→ **PROBLEM DETAILS**:
In the records that follow, find each line with the word "sequence" and copy it.

(Items from a data source)
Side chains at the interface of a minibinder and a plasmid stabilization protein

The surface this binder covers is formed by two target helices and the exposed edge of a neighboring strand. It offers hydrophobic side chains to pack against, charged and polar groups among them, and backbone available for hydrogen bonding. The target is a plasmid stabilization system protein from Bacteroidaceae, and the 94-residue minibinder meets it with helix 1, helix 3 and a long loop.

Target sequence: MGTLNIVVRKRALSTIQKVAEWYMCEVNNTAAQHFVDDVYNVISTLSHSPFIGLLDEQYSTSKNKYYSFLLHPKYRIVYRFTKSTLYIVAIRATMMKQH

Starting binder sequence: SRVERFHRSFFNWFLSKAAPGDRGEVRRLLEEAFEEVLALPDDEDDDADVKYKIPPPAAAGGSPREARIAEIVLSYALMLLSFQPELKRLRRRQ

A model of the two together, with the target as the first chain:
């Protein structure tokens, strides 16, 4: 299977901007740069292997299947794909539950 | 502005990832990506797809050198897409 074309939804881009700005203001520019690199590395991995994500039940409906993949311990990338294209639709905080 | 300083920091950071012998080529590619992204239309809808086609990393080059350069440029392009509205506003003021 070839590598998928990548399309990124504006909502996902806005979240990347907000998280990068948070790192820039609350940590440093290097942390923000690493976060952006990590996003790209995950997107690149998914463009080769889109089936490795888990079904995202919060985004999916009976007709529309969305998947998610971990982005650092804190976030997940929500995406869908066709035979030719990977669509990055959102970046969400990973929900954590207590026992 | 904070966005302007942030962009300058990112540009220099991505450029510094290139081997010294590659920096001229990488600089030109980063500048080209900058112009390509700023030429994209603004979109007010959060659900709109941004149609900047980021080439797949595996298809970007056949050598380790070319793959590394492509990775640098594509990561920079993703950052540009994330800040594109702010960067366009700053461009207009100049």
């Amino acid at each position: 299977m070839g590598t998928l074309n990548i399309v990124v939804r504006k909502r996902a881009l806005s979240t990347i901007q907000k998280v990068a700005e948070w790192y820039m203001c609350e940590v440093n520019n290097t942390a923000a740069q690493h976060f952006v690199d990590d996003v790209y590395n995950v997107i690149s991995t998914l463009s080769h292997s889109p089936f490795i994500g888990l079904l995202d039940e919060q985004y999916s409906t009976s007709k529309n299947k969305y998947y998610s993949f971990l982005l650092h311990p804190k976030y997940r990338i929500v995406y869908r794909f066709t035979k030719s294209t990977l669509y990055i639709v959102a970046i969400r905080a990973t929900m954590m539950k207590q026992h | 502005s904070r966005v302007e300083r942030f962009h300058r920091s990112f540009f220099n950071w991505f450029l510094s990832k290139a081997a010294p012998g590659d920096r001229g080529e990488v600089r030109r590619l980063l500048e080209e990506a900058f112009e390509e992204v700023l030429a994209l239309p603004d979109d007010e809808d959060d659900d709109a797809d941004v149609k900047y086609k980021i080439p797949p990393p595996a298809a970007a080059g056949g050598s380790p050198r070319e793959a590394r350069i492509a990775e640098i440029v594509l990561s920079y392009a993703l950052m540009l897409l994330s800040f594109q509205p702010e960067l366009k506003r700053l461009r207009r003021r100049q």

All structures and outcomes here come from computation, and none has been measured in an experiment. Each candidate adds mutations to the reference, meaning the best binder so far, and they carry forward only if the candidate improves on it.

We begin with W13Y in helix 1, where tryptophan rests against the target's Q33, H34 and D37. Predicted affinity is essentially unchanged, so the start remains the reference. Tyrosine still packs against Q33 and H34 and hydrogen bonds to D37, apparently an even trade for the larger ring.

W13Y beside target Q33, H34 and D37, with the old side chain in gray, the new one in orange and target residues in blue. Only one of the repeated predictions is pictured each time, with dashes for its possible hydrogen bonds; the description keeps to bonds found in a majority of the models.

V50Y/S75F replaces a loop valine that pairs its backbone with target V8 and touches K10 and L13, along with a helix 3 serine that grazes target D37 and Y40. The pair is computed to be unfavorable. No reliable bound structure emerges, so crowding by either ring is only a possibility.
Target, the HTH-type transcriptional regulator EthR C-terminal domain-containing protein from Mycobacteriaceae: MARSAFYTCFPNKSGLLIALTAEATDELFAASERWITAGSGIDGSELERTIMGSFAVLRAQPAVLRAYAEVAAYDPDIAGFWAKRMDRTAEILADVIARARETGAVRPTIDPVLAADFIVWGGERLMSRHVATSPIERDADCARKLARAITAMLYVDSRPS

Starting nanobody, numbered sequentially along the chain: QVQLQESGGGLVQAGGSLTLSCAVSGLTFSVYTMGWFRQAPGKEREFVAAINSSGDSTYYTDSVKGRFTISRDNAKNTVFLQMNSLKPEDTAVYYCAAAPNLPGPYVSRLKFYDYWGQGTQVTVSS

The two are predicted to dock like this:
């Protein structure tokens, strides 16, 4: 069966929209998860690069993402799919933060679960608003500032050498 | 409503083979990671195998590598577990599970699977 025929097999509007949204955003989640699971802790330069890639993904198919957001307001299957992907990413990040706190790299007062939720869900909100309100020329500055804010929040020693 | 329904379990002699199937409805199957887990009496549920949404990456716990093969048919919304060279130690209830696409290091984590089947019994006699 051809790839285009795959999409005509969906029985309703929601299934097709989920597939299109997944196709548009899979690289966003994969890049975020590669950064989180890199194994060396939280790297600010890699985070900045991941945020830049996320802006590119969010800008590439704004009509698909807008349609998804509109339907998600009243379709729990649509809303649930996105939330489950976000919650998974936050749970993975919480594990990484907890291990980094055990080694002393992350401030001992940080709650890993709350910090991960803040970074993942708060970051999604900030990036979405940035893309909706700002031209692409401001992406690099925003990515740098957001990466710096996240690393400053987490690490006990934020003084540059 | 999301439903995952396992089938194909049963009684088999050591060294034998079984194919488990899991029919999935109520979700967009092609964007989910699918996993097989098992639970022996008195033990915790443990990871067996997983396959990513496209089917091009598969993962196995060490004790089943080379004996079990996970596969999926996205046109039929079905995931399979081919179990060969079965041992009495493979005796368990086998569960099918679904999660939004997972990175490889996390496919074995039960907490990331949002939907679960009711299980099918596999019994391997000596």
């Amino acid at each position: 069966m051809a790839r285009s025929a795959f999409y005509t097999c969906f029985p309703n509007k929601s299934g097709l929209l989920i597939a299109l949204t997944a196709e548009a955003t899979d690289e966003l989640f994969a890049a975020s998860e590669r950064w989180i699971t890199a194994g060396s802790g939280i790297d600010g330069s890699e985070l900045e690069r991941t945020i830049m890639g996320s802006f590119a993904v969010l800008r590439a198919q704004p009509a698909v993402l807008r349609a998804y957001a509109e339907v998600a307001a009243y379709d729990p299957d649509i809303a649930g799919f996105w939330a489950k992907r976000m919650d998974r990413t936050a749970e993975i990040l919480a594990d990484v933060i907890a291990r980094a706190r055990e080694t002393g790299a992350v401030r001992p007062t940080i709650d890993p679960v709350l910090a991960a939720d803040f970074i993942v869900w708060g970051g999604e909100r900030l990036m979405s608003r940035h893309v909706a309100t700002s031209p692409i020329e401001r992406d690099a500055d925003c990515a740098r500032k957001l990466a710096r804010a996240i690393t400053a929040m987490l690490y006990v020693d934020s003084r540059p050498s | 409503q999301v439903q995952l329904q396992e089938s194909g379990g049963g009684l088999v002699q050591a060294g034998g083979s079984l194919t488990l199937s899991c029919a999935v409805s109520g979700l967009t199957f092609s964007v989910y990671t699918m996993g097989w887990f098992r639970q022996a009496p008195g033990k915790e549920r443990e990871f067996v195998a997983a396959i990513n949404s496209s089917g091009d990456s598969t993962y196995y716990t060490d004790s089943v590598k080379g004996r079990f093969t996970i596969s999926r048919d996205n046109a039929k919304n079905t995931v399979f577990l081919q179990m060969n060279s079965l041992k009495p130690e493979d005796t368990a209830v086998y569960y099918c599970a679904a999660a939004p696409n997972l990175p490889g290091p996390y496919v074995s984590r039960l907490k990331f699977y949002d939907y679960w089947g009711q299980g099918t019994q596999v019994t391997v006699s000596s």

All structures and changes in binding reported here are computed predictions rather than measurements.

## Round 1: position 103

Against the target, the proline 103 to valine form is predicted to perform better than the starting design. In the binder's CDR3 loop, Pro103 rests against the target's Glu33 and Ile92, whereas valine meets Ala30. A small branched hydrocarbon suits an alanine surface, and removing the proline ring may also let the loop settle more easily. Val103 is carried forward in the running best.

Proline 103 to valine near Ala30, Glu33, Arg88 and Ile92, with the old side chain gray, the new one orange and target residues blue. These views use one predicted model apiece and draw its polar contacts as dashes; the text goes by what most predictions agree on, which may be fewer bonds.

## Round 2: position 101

→ **WRITTEN ANSWER**:
Target sequence: MGTLNIVVRKRALSTIQKVAEWYMCEVNNTAAQHFVDDVYNVISTLSHSPFIGLLDEQYSTSKNKYYSFLLHPKYRIVYRFTKSTLYIVAIRATMMKQH
Starting binder sequence: SRVERFHRSFFNWFLSKAAPGDRGEVRRLLEEAFEEVLALPDDEDDDADVKYKIPPPAAAGGSPREARIAEIVLSYALMLLSFQPELKRLRRRQ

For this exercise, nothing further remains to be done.